Previously published research shows that a dangerous level of global warming will occur if carbon dioxide in the atmosphere exceeds a concentration of about 450 parts per million. That's equivalent to about a 61 percent increase from the pre-industrial level of 280 parts per million, but only 17 percent more than the current level of 385 parts per million. The carbon dioxide cap is related to a global temperature rise of about 1.8Â°F above the 2000 global temperature, at or beyond which point the disintegration of the West Antarctic ice sheet and Arctic sea ice could set in motion feedbacks and lead to accelerated melting.
To better understand the possible trajectory of future carbon dioxide, Kharecha and Hansen devised five carbon dioxide emissions scenarios that span the years 1850-2100. Each scenario reflects a different estimate for the global production peak of fossil fuels, the timing of which depends on reserve size, recoverability and technology.
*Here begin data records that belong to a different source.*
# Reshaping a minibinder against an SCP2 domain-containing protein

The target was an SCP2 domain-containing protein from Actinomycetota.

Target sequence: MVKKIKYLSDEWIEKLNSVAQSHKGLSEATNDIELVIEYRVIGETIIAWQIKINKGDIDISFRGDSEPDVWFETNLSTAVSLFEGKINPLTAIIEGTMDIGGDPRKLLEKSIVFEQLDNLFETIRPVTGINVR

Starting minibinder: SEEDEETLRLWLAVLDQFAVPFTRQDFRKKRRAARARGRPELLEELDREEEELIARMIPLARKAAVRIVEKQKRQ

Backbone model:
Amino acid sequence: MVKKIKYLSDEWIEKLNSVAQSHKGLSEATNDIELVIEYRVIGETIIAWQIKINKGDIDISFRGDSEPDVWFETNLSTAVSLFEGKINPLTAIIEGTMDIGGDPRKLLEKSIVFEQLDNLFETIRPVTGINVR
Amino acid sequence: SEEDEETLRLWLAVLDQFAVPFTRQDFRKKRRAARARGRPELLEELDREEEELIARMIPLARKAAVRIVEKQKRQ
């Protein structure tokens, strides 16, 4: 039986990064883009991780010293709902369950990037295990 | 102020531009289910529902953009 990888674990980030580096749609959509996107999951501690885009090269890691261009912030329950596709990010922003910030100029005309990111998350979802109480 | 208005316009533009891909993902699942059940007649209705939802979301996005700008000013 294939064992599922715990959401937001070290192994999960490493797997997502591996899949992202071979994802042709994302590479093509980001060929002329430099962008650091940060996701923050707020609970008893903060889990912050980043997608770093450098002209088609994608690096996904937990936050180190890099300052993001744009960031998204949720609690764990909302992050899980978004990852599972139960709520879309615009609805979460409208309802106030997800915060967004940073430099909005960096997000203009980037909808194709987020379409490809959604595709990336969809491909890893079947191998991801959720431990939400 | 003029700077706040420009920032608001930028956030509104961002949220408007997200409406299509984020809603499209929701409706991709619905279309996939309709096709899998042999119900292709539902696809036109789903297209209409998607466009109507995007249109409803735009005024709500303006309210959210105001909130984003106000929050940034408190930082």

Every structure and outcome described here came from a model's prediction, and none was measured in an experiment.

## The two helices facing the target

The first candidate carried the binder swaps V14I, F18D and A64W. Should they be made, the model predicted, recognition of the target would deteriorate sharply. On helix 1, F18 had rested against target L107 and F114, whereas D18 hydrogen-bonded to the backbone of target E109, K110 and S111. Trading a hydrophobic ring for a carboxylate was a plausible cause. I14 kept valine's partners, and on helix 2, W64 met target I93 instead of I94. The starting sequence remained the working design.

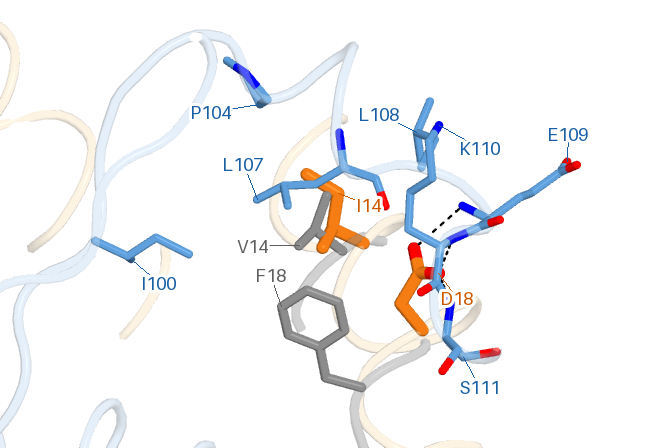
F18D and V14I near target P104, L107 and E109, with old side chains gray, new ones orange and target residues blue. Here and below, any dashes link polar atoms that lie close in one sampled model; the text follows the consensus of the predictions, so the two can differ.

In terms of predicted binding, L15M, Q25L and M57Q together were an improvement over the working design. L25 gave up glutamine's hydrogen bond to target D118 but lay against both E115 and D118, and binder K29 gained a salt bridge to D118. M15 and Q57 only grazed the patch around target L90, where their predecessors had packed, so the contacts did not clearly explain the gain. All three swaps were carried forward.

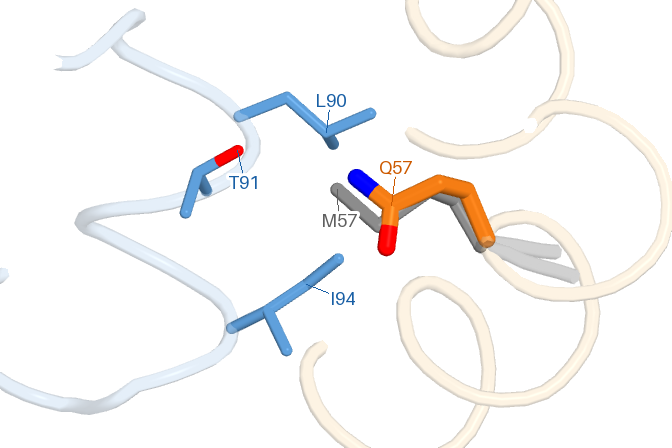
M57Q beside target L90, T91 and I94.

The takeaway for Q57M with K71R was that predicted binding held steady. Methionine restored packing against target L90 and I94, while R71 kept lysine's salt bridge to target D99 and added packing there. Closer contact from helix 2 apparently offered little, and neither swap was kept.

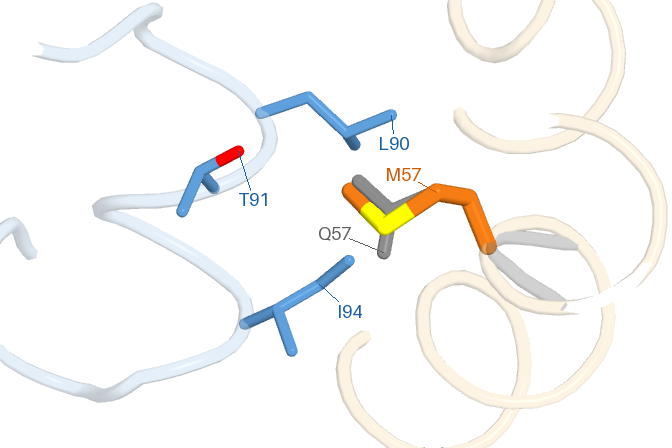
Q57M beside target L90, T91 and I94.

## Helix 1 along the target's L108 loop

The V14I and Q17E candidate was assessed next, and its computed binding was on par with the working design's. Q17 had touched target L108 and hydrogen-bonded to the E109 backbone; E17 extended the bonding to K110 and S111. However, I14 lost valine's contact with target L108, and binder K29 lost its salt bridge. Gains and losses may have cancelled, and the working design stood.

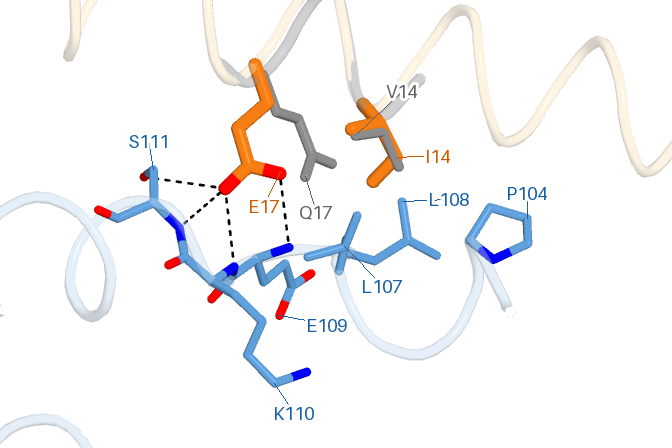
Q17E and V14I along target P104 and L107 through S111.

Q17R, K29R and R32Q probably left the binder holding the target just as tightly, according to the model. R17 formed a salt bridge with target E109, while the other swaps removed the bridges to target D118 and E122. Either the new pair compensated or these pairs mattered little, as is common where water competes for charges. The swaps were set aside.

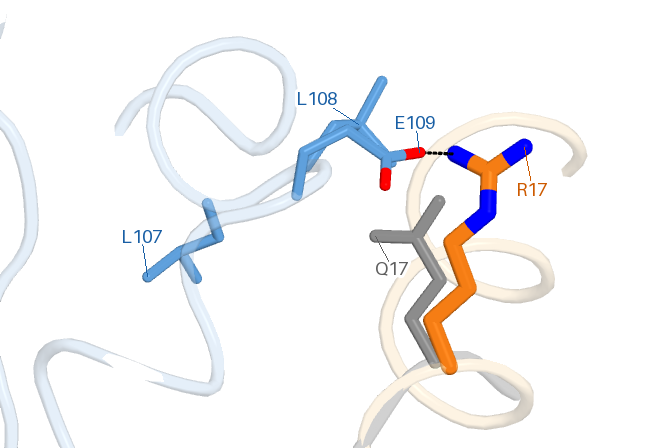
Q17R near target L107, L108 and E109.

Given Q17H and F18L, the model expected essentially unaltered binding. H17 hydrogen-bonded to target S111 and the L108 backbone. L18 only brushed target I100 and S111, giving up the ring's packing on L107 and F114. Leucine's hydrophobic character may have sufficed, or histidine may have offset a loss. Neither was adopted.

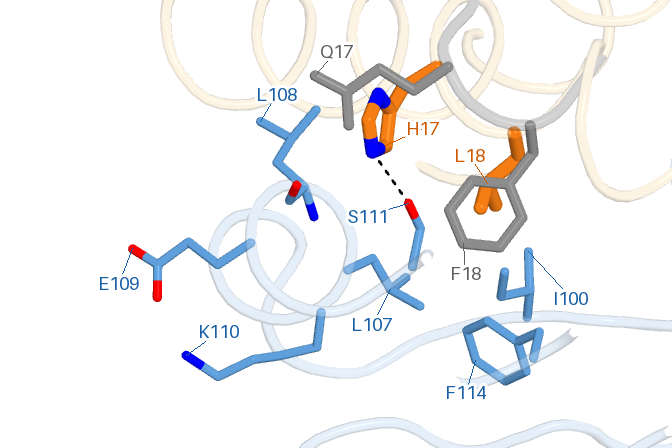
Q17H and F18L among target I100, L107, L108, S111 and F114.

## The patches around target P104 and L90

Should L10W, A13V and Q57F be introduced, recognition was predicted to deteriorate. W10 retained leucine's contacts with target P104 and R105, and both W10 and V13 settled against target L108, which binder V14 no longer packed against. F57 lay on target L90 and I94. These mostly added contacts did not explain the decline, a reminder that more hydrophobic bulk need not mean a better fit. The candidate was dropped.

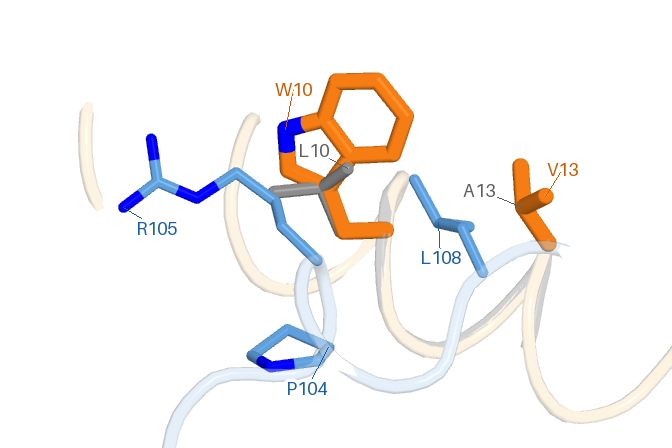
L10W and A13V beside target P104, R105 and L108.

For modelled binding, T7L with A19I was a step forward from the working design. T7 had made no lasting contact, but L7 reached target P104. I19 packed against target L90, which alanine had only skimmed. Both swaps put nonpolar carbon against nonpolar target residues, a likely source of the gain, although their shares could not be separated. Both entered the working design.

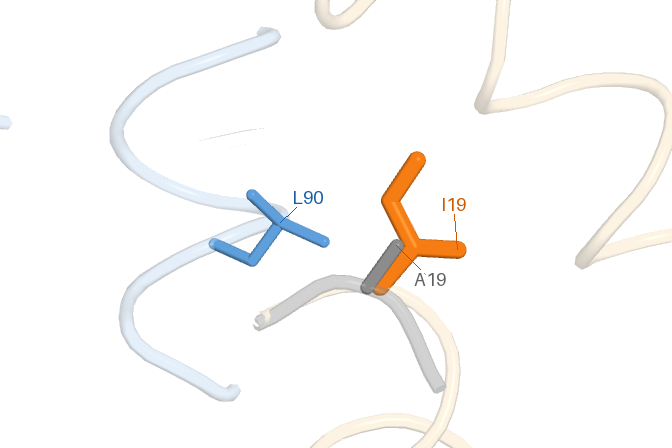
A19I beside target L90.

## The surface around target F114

"Even if we assume high-end estimates and unconstrained emissions from conventional oil and gas, we find that these fuels alone are not abundant enough to take carbon dioxide above 450 parts per million," Kharecha said.
The first scenario estimates carbon dioxide levels if emissions from fossil fuels are unconstrained and follow along "business as usual," growing by two percent annually until half of each reservoir has been recovered, after which emissions begin to decline by two percent annually.
The second scenario considers a situation in which emissions from coal are reduced first by developed countries starting in 2013 and then by developing countries a decade later, leading to a global phase out by 2050 of the emissions from burning coal that reach the atmosphere. The reduction of emissions to the atmosphere in this case can come from reducing coal consumption or from capturing and sequestering the carbon dioxide before it reaches the atmosphere.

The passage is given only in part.